__Data section__:
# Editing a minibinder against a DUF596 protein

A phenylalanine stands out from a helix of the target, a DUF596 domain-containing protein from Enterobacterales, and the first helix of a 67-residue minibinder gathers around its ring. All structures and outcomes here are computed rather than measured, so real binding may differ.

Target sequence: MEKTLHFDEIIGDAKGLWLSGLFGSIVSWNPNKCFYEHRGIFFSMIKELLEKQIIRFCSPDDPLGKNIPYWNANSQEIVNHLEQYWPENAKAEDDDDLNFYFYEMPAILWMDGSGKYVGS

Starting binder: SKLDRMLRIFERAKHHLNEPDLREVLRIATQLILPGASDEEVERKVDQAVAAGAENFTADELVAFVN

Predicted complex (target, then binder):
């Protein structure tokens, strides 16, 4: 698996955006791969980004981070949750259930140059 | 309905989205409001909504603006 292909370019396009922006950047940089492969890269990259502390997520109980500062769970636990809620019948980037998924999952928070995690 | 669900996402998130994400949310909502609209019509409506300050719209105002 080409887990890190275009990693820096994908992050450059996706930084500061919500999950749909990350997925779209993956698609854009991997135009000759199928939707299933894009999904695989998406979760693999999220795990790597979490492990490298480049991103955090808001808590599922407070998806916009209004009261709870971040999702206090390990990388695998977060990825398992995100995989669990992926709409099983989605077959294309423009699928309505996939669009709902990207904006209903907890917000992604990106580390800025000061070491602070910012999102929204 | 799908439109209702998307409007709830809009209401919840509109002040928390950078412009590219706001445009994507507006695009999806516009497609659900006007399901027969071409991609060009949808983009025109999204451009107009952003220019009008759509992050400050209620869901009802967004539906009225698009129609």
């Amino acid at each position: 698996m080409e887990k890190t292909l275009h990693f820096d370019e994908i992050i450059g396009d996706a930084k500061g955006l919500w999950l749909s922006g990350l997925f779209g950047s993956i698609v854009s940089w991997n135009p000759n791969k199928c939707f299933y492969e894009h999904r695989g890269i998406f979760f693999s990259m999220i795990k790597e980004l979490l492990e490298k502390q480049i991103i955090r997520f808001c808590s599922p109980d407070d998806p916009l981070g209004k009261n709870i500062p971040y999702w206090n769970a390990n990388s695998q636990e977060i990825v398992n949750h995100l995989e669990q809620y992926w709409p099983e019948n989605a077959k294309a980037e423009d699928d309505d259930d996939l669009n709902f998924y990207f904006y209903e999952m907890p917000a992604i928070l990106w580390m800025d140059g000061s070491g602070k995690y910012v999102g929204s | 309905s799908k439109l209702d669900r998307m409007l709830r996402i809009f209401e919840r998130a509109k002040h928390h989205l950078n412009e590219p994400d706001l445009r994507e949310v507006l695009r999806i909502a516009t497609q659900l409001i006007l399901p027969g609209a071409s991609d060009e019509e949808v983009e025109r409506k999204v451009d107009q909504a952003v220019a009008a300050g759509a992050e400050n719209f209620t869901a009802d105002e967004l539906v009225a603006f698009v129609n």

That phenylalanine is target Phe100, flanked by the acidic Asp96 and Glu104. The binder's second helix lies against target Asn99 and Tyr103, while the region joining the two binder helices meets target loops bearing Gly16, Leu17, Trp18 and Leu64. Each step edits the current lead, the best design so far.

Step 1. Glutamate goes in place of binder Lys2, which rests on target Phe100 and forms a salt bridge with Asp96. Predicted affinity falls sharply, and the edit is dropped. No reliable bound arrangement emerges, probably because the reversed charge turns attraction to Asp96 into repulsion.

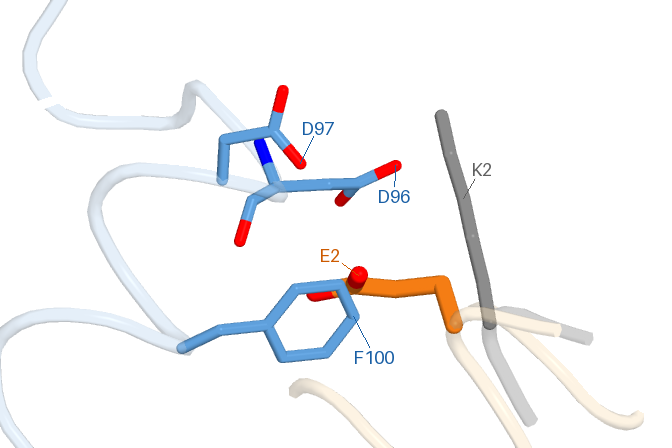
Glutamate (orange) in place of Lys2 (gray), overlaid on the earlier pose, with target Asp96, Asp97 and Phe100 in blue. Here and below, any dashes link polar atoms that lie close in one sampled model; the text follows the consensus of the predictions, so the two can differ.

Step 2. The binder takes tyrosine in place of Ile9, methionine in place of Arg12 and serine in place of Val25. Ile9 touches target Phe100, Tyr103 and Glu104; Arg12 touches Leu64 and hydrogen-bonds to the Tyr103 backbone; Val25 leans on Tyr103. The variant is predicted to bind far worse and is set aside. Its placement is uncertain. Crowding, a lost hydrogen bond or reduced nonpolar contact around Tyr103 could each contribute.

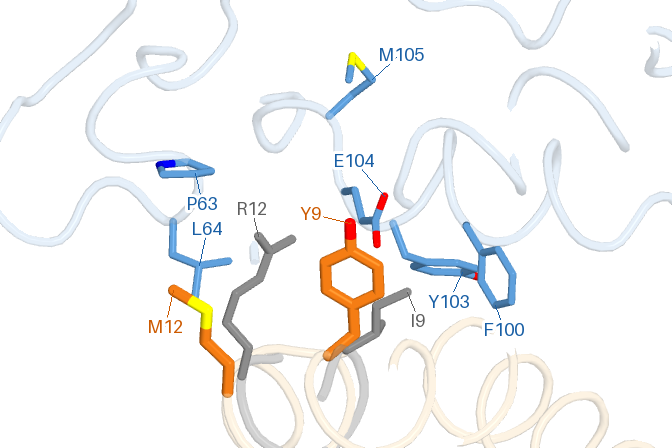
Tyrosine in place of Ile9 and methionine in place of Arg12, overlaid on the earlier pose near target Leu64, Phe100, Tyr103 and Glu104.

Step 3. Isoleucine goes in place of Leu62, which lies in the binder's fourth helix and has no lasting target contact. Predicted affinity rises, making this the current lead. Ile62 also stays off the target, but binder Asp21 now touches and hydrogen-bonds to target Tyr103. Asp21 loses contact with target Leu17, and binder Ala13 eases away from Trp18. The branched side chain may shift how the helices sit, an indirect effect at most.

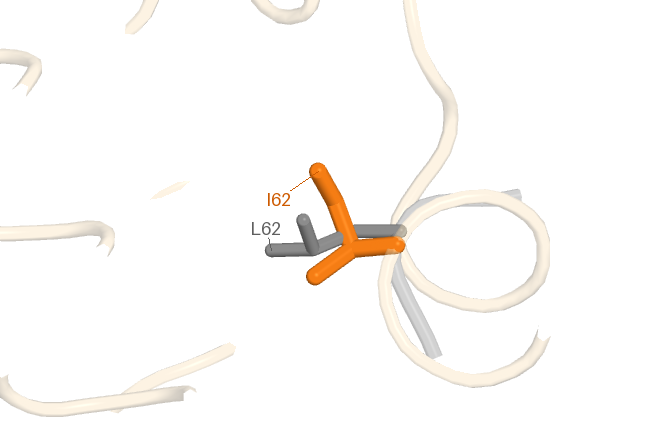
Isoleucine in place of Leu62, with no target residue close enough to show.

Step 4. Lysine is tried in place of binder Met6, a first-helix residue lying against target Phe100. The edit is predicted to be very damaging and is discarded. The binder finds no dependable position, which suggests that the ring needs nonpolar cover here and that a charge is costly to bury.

__What to do__:
Only the pictures stay behind; everything else in the data above is to be retyped exactly.

__Solution to the exercise__:
# Editing a minibinder against a DUF596 protein

A phenylalanine stands out from a helix of the target, a DUF596 domain-containing protein from Enterobacterales, and the first helix of a 67-residue minibinder gathers around its ring. All structures and outcomes here are computed rather than measured, so real binding may differ.

Target sequence: MEKTLHFDEIIGDAKGLWLSGLFGSIVSWNPNKCFYEHRGIFFSMIKELLEKQIIRFCSPDDPLGKNIPYWNANSQEIVNHLEQYWPENAKAEDDDDLNFYFYEMPAILWMDGSGKYVGS

Starting binder: SKLDRMLRIFERAKHHLNEPDLREVLRIATQLILPGASDEEVERKVDQAVAAGAENFTADELVAFVN

Predicted complex (target, then binder):
């Protein structure tokens, strides 16, 4: 698996955006791969980004981070949750259930140059 | 309905989205409001909504603006 292909370019396009922006950047940089492969890269990259502390997520109980500062769970636990809620019948980037998924999952928070995690 | 669900996402998130994400949310909502609209019509409506300050719209105002 080409887990890190275009990693820096994908992050450059996706930084500061919500999950749909990350997925779209993956698609854009991997135009000759199928939707299933894009999904695989998406979760693999999220795990790597979490492990490298480049991103955090808001808590599922407070998806916009209004009261709870971040999702206090390990990388695998977060990825398992995100995989669990992926709409099983989605077959294309423009699928309505996939669009709902990207904006209903907890917000992604990106580390800025000061070491602070910012999102929204 | 799908439109209702998307409007709830809009209401919840509109002040928390950078412009590219706001445009994507507006695009999806516009497609659900006007399901027969071409991609060009949808983009025109999204451009107009952003220019009008759509992050400050209620869901009802967004539906009225698009129609």
């Amino acid at each position: 698996m080409e887990k890190t292909l275009h990693f820096d370019e994908i992050i450059g396009d996706a930084k500061g955006l919500w999950l749909s922006g990350l997925f779209g950047s993956i698609v854009s940089w991997n135009p000759n791969k199928c939707f299933y492969e894009h999904r695989g890269i998406f979760f693999s990259m999220i795990k790597e980004l979490l492990e490298k502390q480049i991103i955090r997520f808001c808590s599922p109980d407070d998806p916009l981070g209004k009261n709870i500062p971040y999702w206090n769970a390990n990388s695998q636990e977060i990825v398992n949750h995100l995989e669990q809620y992926w709409p099983e019948n989605a077959k294309a980037e423009d699928d309505d259930d996939l669009n709902f998924y990207f904006y209903e999952m907890p917000a992604i928070l990106w580390m800025d140059g000061s070491g602070k995690y910012v999102g929204s | 309905s799908k439109l209702d669900r998307m409007l709830r996402i809009f209401e919840r998130a509109k002040h928390h989205l950078n412009e590219p994400d706001l445009r994507e949310v507006l695009r999806i909502a516009t497609q659900l409001i006007l399901p027969g609209a071409s991609d060009e019509e949808v983009e025109r409506k999204v451009d107009q909504a952003v220019a009008a300050g759509a992050e400050n719209f209620t869901a009802d105002e967004l539906v009225a603006f698009v129609n």

That phenylalanine is target Phe100, flanked by the acidic Asp96 and Glu104. The binder's second helix lies against target Asn99 and Tyr103, while the region joining the two binder helices meets target loops bearing Gly16, Leu17, Trp18 and Leu64. Each step edits the current lead, the best design so far.

Step 1. Glutamate goes in place of binder Lys2, which rests on target Phe100 and forms a salt bridge with Asp96. Predicted affinity falls sharply, and the edit is dropped. No reliable bound arrangement emerges, probably because the reversed charge turns attraction to Asp96 into repulsion.

Glutamate (orange) in place of Lys2 (gray), overlaid on the earlier pose, with target Asp96, Asp97 and Phe100 in blue. Here and below, any dashes link polar atoms that lie close in one sampled model; the text follows the consensus of the predictions, so the two can differ.

Step 2. The binder takes tyrosine in place of Ile9, methionine in place of Arg12 and serine in place of Val25. Ile9 touches target Phe100, Tyr103 and Glu104; Arg12 touches Leu64 and hydrogen-bonds to the Tyr103 backbone; Val25 leans on Tyr103. The variant is predicted to bind far worse and is set aside. Its placement is uncertain. Crowding, a lost hydrogen bond or reduced nonpolar contact around Tyr103 could each contribute.

Tyrosine in place of Ile9 and methionine in place of Arg12, overlaid on the earlier pose near target Leu64, Phe100, Tyr103 and Glu104.

Step 3. Isoleucine goes in place of Leu62, which lies in the binder's fourth helix and has no lasting target contact. Predicted affinity rises, making this the current lead. Ile62 also stays off the target, but binder Asp21 now touches and hydrogen-bonds to target Tyr103. Asp21 loses contact with target Leu17, and binder Ala13 eases away from Trp18. The branched side chain may shift how the helices sit, an indirect effect at most.

Isoleucine in place of Leu62, with no target residue close enough to show.

Step 4. Lysine is tried in place of binder Met6, a first-helix residue lying against target Phe100. The edit is predicted to be very damaging and is discarded. The binder finds no dependable position, which suggests that the ring needs nonpolar cover here and that a charge is costly to bury.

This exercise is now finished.